O ministro consignou que a manutenção da prisão domiciliar mostra-se razoável, adequada e proporcional, especialmente porque, afastados os impedimentos anteriores e presentes as excepcionalidades humanitárias, sua concessão permanece viável inclusive para condenados em regime fechado. Essa fundamentação reafirma o entendimento do STF sobre a compatibilidade entre regime domiciliar humanitário e condenações severas.

Histórico processual do ex-presidente

Bolsonaro cumpre atualmente uma pena de 27 anos e 3 meses de prisão. Desde 24 de março do corrente ano, encontra-se sob regime de prisão domiciliar humanitária, tendo permanecido anteriormente custodiado na Superintendência da Polícia Federal e posteriormente transferido para uma sala de Estado-Maior no 19º Batalhão da Polícia Militar, situado no Complexo Penitenciário da Papuda, em Brasília.

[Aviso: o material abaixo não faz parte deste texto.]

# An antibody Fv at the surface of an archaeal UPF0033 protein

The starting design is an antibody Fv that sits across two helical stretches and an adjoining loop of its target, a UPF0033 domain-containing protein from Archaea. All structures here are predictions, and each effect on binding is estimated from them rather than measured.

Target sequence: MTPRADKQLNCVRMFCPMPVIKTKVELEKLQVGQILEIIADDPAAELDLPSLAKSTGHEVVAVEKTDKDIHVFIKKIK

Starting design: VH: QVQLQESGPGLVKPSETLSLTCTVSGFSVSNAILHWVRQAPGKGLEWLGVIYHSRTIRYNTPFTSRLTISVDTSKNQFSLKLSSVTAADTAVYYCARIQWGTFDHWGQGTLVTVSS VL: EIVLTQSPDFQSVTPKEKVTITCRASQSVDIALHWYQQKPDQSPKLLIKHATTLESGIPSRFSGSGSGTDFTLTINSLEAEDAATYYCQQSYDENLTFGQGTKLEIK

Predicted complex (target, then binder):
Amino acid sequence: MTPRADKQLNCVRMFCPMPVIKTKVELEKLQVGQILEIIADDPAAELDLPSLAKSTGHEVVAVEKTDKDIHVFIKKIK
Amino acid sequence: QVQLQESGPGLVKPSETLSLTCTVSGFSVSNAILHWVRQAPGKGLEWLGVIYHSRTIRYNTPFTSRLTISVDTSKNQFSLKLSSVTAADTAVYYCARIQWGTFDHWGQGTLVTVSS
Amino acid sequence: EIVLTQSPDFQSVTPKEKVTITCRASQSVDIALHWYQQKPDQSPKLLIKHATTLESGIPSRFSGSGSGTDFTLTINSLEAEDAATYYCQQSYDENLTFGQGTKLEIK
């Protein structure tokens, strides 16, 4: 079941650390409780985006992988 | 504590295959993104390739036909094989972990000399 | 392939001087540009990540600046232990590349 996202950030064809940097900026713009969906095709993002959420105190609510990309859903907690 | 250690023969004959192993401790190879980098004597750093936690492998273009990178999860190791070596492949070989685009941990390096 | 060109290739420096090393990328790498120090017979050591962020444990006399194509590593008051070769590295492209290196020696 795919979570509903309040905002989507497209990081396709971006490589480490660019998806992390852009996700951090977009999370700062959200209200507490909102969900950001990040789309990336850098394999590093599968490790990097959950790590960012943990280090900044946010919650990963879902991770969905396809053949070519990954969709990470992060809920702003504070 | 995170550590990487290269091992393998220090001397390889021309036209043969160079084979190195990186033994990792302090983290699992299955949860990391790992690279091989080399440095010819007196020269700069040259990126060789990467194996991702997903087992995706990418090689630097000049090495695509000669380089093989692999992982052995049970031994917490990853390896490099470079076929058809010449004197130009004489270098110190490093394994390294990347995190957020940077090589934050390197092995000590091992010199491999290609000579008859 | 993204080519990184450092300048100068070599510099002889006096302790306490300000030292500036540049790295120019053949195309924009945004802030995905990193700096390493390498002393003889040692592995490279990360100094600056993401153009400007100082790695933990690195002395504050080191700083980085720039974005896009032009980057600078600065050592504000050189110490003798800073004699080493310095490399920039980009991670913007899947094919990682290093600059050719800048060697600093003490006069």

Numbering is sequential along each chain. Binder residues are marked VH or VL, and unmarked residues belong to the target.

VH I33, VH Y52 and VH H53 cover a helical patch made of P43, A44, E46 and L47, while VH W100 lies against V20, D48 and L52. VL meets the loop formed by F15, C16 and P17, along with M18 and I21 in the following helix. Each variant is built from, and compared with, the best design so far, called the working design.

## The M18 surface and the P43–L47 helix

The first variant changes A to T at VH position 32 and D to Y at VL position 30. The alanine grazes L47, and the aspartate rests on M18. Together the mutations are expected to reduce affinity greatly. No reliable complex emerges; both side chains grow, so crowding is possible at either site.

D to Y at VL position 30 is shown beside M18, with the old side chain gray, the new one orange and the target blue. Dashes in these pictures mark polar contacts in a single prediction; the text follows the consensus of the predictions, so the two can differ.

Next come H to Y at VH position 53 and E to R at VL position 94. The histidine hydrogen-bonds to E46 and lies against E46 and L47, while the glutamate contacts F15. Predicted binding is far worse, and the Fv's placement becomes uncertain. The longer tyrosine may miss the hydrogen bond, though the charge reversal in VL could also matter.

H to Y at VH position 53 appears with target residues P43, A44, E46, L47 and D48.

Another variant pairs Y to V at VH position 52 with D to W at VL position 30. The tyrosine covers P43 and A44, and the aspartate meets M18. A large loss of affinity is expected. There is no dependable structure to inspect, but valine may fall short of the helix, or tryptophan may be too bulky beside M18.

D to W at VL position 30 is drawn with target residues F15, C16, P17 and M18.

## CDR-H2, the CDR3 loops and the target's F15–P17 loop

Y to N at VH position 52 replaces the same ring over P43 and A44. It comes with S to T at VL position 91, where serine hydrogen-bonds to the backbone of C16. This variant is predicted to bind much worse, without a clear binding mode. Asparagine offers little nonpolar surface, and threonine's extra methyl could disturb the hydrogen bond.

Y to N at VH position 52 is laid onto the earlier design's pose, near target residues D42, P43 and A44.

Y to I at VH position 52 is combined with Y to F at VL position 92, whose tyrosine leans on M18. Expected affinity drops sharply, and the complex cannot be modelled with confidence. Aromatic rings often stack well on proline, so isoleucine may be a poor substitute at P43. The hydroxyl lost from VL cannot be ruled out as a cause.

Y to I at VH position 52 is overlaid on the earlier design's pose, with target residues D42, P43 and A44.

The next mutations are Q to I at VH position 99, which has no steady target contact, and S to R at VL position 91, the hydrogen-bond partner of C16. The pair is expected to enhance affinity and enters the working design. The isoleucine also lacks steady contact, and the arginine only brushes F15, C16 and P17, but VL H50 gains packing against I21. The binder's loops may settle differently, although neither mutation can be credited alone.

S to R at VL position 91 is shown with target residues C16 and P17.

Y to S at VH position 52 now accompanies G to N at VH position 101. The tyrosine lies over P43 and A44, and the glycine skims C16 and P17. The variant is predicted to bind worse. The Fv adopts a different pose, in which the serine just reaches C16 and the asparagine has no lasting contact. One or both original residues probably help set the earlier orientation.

Incidente com arma em junho

Entre os elementos considerados para análise estava a apreensão de uma pistola registrada em nome de Bolsonaro, interceptada em 15 de junho durante abordagem da Polícia Militar do Distrito Federal. O equipamento estava sob posse de um militar lotado no Gabinete de Segurança Institucional (GSI) e não apresentava o certificado de registro durante a fiscalização.

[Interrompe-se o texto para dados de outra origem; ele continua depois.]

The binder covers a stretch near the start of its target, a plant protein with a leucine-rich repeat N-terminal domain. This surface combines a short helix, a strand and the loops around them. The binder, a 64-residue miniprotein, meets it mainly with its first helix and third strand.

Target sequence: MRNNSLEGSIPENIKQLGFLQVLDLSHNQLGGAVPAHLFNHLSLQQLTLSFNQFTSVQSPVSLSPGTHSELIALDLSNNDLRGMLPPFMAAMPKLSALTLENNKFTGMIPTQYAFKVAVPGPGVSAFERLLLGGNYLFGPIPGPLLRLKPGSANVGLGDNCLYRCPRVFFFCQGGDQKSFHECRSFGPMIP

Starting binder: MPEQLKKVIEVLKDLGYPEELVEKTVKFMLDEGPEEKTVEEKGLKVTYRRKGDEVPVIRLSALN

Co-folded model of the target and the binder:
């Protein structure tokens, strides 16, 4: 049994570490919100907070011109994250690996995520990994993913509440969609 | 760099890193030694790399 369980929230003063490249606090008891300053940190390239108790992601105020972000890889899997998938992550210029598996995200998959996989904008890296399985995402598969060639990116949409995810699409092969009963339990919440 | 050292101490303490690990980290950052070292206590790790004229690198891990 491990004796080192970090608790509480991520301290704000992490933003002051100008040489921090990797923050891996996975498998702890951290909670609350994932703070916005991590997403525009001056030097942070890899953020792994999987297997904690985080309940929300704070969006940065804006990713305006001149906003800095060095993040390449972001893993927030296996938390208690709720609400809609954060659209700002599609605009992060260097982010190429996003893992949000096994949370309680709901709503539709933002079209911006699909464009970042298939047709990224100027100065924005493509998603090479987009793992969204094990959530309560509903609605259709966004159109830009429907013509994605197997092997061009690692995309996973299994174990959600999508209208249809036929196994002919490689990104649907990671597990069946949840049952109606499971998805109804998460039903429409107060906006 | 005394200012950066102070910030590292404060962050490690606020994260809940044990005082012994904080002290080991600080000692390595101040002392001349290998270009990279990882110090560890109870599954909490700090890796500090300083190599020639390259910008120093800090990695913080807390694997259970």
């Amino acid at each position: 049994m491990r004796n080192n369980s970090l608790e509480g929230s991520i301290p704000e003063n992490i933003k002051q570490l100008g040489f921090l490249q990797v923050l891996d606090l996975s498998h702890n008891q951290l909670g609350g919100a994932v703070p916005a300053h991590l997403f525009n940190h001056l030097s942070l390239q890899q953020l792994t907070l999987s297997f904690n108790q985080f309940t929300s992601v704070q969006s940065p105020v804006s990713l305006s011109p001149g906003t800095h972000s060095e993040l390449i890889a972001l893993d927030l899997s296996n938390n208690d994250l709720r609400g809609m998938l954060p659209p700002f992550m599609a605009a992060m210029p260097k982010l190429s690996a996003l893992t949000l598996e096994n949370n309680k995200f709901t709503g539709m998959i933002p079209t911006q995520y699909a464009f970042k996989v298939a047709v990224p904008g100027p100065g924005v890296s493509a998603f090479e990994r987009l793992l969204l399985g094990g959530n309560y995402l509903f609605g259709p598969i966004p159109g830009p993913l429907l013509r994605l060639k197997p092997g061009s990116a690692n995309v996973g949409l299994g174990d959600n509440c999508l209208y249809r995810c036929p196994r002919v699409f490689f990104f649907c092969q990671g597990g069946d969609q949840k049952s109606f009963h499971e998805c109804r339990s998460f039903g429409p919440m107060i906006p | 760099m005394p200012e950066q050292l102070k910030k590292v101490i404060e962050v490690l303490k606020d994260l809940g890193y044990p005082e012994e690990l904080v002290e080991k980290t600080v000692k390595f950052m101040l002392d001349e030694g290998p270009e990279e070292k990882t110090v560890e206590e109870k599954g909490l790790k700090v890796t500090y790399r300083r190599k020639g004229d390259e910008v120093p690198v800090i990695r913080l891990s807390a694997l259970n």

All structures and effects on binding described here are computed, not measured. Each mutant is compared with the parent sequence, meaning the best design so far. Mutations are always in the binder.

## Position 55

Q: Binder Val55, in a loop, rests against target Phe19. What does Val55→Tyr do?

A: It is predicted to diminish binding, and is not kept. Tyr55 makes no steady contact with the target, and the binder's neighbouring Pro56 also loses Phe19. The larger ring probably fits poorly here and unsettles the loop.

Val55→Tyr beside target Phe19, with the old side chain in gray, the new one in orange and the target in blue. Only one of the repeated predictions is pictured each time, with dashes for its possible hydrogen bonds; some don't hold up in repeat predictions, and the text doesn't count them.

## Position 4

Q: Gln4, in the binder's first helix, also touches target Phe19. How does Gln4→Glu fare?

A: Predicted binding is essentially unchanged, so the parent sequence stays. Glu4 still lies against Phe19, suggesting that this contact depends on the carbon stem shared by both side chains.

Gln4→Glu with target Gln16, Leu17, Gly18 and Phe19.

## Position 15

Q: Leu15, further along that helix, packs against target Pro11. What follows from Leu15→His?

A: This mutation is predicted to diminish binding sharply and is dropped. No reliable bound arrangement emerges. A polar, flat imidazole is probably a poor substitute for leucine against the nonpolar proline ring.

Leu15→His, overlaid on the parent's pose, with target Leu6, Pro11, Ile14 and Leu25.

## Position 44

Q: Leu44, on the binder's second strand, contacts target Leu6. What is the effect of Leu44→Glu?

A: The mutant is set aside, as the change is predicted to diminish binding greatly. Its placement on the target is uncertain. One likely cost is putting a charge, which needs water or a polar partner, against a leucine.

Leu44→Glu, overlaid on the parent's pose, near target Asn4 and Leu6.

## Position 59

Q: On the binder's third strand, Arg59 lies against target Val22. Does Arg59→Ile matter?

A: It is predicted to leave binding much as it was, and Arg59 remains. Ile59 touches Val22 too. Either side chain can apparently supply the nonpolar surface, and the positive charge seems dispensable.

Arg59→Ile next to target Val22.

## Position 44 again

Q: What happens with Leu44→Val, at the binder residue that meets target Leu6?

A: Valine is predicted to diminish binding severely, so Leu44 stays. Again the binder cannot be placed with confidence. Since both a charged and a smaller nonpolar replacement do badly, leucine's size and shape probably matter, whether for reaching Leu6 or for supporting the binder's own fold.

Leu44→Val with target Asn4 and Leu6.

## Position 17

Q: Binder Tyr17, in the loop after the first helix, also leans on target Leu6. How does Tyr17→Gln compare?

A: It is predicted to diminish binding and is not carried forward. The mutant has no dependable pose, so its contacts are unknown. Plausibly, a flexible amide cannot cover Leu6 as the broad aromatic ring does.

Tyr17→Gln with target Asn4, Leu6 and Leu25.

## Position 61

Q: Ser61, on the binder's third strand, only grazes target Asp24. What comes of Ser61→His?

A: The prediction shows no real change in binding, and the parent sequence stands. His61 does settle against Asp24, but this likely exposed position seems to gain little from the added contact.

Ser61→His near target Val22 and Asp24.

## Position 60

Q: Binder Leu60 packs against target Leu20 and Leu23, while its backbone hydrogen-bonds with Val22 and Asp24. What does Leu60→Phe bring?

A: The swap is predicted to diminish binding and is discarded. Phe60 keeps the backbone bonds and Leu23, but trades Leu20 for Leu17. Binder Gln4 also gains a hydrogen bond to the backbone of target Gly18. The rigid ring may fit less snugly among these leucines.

A Polícia Civil do Distrito Federal abriu procedimento investigativo para apurar as circunstâncias do caso. Em seu depoimento, Bolsonaro confirmou a titularidade da arma, alegando haver solicitado apenas serviço de conserto. O ex-presidente declarou também manter o armamento em sua residência por razões de segurança pessoal.

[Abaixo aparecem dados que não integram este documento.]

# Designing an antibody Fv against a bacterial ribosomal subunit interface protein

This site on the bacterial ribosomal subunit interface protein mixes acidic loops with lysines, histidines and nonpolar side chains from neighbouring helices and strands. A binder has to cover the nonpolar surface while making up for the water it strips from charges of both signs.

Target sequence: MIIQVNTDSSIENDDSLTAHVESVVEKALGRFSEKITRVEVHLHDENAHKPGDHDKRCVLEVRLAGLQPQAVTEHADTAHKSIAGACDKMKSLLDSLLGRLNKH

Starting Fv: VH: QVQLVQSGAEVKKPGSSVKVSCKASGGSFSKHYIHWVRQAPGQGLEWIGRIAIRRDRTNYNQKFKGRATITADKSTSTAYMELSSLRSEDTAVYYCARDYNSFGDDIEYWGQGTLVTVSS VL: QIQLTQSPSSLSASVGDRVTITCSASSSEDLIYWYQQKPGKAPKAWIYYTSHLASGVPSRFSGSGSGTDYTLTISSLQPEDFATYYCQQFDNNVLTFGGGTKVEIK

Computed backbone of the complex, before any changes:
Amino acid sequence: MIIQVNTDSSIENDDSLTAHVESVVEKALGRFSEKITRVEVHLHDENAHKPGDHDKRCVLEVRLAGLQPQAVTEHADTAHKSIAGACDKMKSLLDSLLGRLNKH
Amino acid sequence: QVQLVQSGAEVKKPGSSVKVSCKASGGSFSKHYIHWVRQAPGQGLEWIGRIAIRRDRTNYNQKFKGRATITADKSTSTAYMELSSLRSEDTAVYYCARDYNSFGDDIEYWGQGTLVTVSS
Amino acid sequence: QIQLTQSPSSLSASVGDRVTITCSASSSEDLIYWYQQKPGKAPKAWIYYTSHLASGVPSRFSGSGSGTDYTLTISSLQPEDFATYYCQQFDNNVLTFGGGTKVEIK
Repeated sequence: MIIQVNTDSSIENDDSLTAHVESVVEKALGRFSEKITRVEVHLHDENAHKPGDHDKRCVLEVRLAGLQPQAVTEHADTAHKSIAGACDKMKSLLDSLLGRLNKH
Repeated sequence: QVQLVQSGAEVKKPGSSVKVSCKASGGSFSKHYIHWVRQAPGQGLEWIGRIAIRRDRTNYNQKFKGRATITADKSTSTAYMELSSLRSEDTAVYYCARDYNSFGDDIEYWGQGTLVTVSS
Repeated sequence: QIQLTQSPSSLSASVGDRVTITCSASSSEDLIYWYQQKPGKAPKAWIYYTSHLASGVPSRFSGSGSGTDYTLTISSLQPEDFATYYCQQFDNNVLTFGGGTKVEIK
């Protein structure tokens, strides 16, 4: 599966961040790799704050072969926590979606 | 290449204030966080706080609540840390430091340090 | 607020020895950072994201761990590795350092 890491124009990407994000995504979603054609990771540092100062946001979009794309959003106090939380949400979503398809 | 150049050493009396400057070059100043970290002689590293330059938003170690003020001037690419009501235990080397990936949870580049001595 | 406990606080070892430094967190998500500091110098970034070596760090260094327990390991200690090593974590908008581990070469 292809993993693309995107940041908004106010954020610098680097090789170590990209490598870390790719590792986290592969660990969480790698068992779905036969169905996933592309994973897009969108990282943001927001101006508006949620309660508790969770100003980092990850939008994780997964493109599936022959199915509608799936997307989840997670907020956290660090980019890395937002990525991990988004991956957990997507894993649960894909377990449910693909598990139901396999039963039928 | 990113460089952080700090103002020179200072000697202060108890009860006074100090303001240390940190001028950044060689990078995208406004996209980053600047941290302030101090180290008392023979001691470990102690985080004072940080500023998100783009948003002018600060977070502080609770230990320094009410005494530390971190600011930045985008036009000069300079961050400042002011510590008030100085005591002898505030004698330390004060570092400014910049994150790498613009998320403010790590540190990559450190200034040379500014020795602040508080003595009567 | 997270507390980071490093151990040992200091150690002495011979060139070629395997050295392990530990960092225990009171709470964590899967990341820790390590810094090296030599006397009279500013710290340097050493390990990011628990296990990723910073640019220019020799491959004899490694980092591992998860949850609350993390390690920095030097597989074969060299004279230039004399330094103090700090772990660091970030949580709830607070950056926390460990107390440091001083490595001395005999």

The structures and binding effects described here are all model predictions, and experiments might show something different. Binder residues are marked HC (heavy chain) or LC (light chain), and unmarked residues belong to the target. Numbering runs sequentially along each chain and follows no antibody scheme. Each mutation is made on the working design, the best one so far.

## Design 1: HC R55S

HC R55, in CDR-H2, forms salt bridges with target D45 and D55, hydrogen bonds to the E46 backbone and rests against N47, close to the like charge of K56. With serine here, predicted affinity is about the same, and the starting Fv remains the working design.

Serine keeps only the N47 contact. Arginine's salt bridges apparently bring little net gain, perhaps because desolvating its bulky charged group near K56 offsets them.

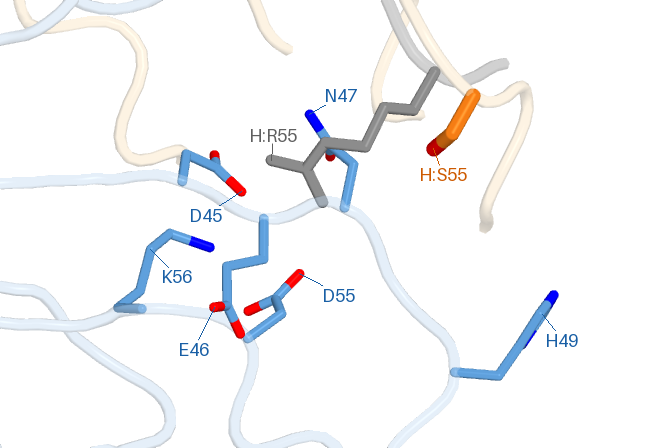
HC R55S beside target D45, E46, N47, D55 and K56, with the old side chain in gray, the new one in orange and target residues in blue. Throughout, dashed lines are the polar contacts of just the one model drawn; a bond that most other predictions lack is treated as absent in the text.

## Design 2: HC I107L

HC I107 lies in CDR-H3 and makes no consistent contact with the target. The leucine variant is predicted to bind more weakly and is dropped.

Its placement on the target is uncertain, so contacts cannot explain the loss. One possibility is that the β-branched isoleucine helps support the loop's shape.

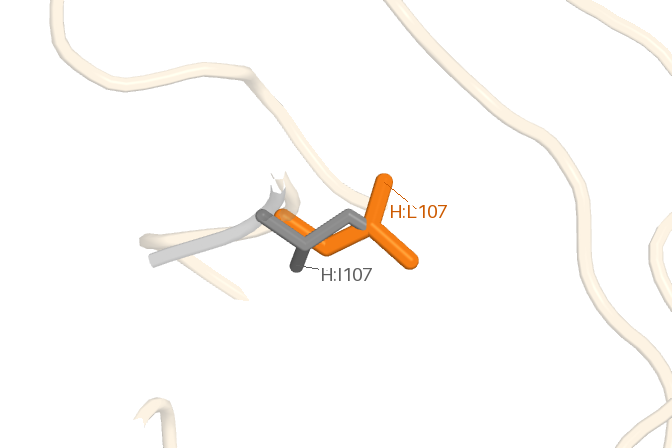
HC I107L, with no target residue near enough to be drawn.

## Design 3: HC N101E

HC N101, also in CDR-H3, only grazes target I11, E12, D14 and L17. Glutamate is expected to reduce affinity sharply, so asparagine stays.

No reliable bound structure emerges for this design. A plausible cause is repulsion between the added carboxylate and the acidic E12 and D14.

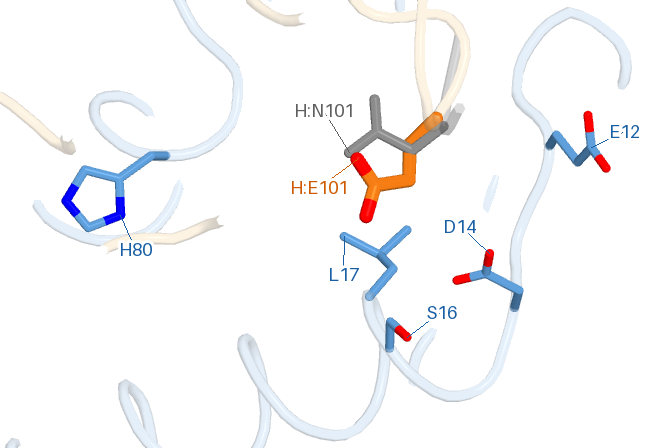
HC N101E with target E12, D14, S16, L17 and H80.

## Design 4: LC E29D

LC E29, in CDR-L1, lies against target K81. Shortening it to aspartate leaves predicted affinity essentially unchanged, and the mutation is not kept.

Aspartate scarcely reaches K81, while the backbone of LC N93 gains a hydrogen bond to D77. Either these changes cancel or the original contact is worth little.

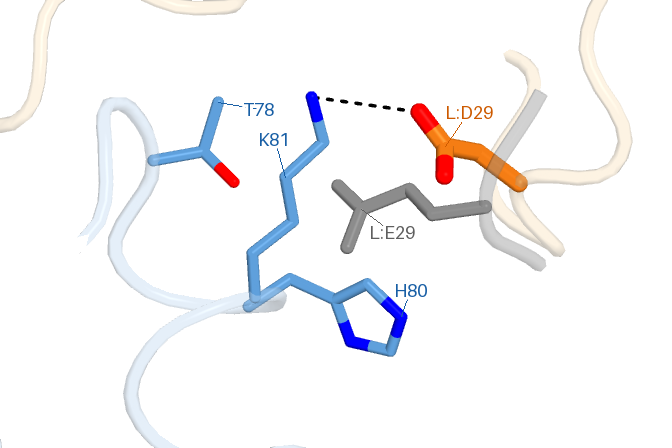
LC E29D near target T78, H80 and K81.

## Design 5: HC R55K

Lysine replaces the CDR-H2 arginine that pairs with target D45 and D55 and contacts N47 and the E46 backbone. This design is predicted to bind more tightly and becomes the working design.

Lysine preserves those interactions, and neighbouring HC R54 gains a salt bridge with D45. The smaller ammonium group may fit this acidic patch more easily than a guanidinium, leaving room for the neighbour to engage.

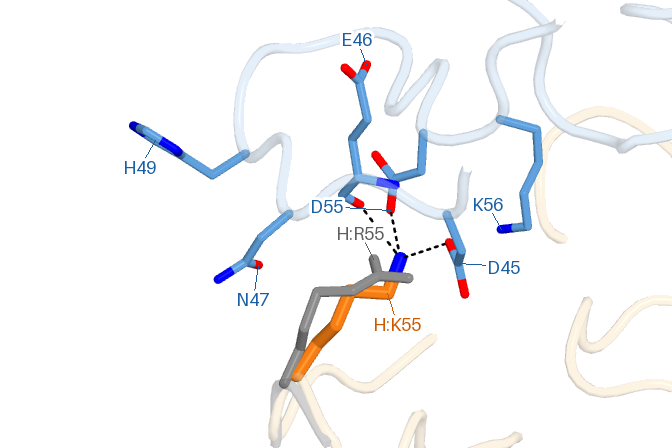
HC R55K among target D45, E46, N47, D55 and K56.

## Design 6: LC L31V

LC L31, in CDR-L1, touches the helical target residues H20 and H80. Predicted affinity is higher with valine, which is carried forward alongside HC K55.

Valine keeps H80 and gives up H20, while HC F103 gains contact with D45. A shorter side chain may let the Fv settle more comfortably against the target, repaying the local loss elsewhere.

Posicionamento da defesa e da PGR

A Procuradoria-Geral da República manifestou-se no sentido de que eventual análise de falta grave considerasse o resultado conclusivo da investigação em andamento. Recentemente, a defesa de Bolsonaro reforçou argumentações ao Supremo, sustentando a inexistência de irregularidade na manutenção da arma e afirmando que o episódio não deveria prejudicar a continuidade da prisão domiciliar.

Os advogados do ex-presidente ressaltam que o equipamento encontrava-se devidamente registrado conforme normas legais vigentes, e que Bolsonaro não teria recebido comunicação formal sobre qualquer suspensão ou cassação de seu registro de colecionador. Essa argumentação buscava neutralizar potencial impacto negativo do incidente na decisão de Moraes sobre a revogação do CAC.

Condenação e regime de cumprimento

A Primeira Turma do Supremo Tribunal Federal fixou a pena de Bolsonaro em 27 anos e três meses em regime inicial fechado, correspondendo a 24 anos e nove meses de reclusão e 2 anos e seis meses de detenção, acrescidos de 124 dias-multa equivalentes a dois salários mínimos. Os ministros acompanharam o voto do relator Alexandre de Moraes nessa fixação de pena, fundamentada na condenação por tentativa de golpe de Estado após derrota nas eleições presidenciais de 2022.